(PROBLEM TO WORK ON)
Using the records below, copy out exactly the line that contains "F31L, with the" and every line that follows it, up to and including the last, and no others.

**** RECORDED INFORMATION ****

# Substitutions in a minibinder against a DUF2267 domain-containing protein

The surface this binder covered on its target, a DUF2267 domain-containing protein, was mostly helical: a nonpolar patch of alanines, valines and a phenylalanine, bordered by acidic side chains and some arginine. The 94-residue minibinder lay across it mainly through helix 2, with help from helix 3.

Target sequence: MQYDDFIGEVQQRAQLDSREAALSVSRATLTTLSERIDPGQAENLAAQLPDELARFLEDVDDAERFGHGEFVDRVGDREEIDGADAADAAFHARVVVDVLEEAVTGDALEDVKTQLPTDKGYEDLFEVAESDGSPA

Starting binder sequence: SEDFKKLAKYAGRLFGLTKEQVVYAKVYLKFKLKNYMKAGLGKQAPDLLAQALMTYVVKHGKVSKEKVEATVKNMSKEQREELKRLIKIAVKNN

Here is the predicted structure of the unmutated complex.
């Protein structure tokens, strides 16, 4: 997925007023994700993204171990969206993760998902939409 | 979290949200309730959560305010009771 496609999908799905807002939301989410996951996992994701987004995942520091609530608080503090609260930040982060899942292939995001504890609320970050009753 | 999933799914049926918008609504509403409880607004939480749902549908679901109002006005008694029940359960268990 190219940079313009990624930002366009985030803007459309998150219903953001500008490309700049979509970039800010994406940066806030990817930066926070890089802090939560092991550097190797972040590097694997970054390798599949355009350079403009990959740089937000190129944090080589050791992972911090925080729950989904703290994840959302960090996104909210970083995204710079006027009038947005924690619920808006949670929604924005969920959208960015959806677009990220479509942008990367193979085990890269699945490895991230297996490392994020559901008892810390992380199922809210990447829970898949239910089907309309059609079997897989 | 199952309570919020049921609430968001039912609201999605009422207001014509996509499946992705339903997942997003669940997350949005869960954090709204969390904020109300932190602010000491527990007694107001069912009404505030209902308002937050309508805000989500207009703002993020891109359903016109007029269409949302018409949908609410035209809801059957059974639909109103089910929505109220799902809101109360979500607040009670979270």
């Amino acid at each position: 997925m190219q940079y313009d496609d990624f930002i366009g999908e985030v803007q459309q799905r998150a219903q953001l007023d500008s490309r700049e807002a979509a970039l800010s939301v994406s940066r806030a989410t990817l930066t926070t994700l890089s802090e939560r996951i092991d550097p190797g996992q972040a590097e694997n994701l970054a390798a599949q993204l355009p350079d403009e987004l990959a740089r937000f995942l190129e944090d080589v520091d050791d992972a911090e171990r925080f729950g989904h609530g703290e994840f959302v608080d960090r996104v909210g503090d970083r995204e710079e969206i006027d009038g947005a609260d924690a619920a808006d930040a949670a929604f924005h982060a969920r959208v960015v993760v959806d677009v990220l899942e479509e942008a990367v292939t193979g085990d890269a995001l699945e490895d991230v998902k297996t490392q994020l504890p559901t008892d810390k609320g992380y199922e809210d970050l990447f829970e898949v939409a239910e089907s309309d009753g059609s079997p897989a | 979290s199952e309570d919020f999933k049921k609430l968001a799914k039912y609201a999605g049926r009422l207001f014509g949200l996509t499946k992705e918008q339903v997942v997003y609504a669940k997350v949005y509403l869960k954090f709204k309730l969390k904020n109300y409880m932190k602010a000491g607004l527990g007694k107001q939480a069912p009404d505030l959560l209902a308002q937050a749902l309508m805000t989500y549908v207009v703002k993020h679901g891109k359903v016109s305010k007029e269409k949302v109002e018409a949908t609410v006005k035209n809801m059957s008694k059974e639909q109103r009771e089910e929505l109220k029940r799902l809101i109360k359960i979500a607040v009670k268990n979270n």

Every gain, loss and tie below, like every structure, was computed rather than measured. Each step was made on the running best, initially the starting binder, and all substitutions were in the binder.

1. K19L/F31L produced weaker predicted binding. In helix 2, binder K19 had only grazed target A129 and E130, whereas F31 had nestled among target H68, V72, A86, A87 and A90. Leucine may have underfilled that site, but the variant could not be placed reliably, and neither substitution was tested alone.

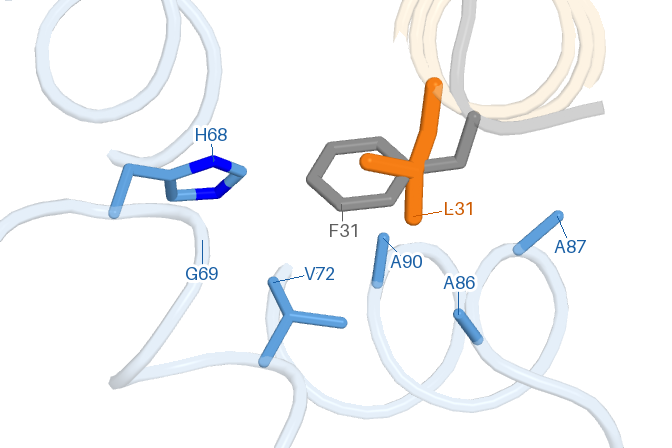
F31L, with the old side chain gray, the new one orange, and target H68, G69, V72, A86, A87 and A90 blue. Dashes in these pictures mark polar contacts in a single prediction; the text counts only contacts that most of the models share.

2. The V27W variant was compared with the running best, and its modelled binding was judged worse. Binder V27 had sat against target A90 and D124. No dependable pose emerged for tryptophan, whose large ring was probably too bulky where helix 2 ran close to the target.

****

(RESULT OF THE EXERCISE)
F31L, with the old side chain gray, the new one orange, and target H68, G69, V72, A86, A87 and A90 blue. Dashes in these pictures mark polar contacts in a single prediction; the text counts only contacts that most of the models share.

2. The V27W variant was compared with the running best, and its modelled binding was judged worse. Binder V27 had sat against target A90 and D124. No dependable pose emerged for tryptophan, whose large ring was probably too bulky where helix 2 ran close to the target.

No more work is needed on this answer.